Let's consolidate how similarity measures are used across major ML domains.
| Domain | Common Similarities | Why |
|---|---|---|
| Text/NLP | Cosine on TF-IDF, BM25 | Handles varying document lengths; magnitude invariant |
| Word Embeddings | Cosine similarity | Semantic similarity in direction, not magnitude |
| Recommender Systems | Pearson, Cosine, Jaccard | User/item similarity with different rating scales |
| Image Retrieval | L2 on embeddings, Cosine | CNN features are already normalized in direction |
| Near-Duplicate Detection | Jaccard + MinHash, SimHash | Efficient for large-scale set comparisons |
| Graph/Network Analysis | Jaccard on neighbors, Cosine on node vectors | Structural similarity, community detection |
| Bioinformatics | BLAST scores, Edit distance | Sequence alignment |
| Time Series | DTW, Pearson, Euclidean | Alignment-tolerant or shape-based |
Traditional ML uses fixed similarity measures chosen based on domain knowledge.
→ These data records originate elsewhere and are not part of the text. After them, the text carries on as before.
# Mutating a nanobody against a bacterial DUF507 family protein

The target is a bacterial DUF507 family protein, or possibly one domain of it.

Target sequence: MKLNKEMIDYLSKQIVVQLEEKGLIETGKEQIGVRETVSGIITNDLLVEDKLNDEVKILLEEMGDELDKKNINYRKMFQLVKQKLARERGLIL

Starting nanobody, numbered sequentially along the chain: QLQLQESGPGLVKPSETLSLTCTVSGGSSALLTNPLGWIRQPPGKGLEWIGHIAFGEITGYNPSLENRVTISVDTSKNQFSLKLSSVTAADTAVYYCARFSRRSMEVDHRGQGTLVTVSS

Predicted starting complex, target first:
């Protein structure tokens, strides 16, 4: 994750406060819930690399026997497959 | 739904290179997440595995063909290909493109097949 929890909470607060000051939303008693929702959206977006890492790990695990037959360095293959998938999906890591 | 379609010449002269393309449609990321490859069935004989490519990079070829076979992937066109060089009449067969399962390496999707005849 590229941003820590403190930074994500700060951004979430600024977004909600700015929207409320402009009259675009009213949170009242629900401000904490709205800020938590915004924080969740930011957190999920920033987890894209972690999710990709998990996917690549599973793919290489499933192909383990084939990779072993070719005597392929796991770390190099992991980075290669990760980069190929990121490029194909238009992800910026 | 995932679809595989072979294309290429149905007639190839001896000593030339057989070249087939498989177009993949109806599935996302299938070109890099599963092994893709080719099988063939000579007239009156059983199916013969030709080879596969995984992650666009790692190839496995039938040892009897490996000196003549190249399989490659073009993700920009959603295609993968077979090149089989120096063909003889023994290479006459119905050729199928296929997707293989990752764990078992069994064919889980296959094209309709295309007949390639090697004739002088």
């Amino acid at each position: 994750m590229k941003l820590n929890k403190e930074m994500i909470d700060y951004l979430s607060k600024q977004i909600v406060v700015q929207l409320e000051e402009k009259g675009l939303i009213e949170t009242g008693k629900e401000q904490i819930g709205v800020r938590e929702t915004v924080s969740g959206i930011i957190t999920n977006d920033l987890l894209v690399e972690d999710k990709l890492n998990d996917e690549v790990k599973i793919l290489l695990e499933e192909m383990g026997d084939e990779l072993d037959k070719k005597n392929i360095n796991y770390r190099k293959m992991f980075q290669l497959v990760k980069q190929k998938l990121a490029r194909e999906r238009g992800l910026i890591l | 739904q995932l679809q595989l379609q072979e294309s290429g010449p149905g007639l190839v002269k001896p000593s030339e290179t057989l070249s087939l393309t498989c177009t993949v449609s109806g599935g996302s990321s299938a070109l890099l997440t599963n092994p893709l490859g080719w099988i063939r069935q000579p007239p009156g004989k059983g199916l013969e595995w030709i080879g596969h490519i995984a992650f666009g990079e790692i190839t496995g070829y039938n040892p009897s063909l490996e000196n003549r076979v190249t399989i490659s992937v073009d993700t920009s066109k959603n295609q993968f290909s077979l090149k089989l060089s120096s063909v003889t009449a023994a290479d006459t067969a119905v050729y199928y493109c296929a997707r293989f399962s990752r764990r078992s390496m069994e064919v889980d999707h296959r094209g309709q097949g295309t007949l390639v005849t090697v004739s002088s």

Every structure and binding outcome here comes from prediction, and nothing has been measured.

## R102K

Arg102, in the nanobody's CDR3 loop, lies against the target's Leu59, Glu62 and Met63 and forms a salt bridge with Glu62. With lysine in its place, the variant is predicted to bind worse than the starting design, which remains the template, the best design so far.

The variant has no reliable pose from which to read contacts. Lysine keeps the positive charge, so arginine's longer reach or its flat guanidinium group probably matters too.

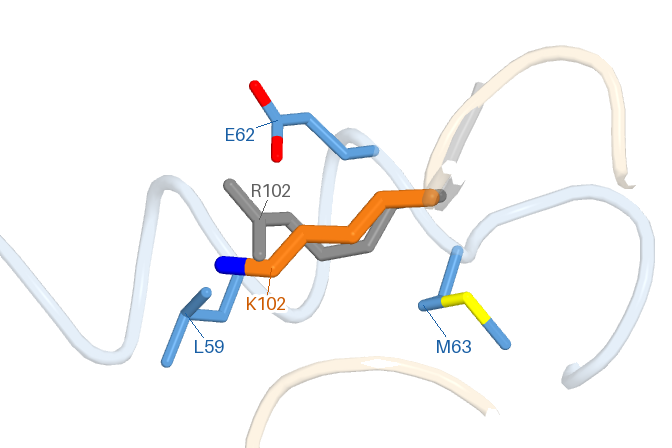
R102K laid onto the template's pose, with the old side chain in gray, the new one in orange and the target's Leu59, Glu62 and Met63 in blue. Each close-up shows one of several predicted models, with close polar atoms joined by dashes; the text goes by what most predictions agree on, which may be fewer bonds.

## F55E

Modern deep learning often learns the right similarity by training embedding networks with contrastive or triplet losses. The embeddings implicitly define a similarity (typically cosine or Euclidean distance in the embedding space) that's optimized for the task.
What's Next:
We've covered vector norms, matrix norms, distance metrics, and similarity measures. The final page of this module explores norm regularization—how L1 and L2 norms on model parameters prevent overfitting, the geometric intuition behind sparsity, and practical guidelines for regularization in machine learning.
You now have a comprehensive understanding of similarity measures, from geometric cosine similarity to set-based Jaccard to statistical correlation. This toolkit enables you to choose appropriate comparisons for any data type and application, whether in classical ML or modern deep learning.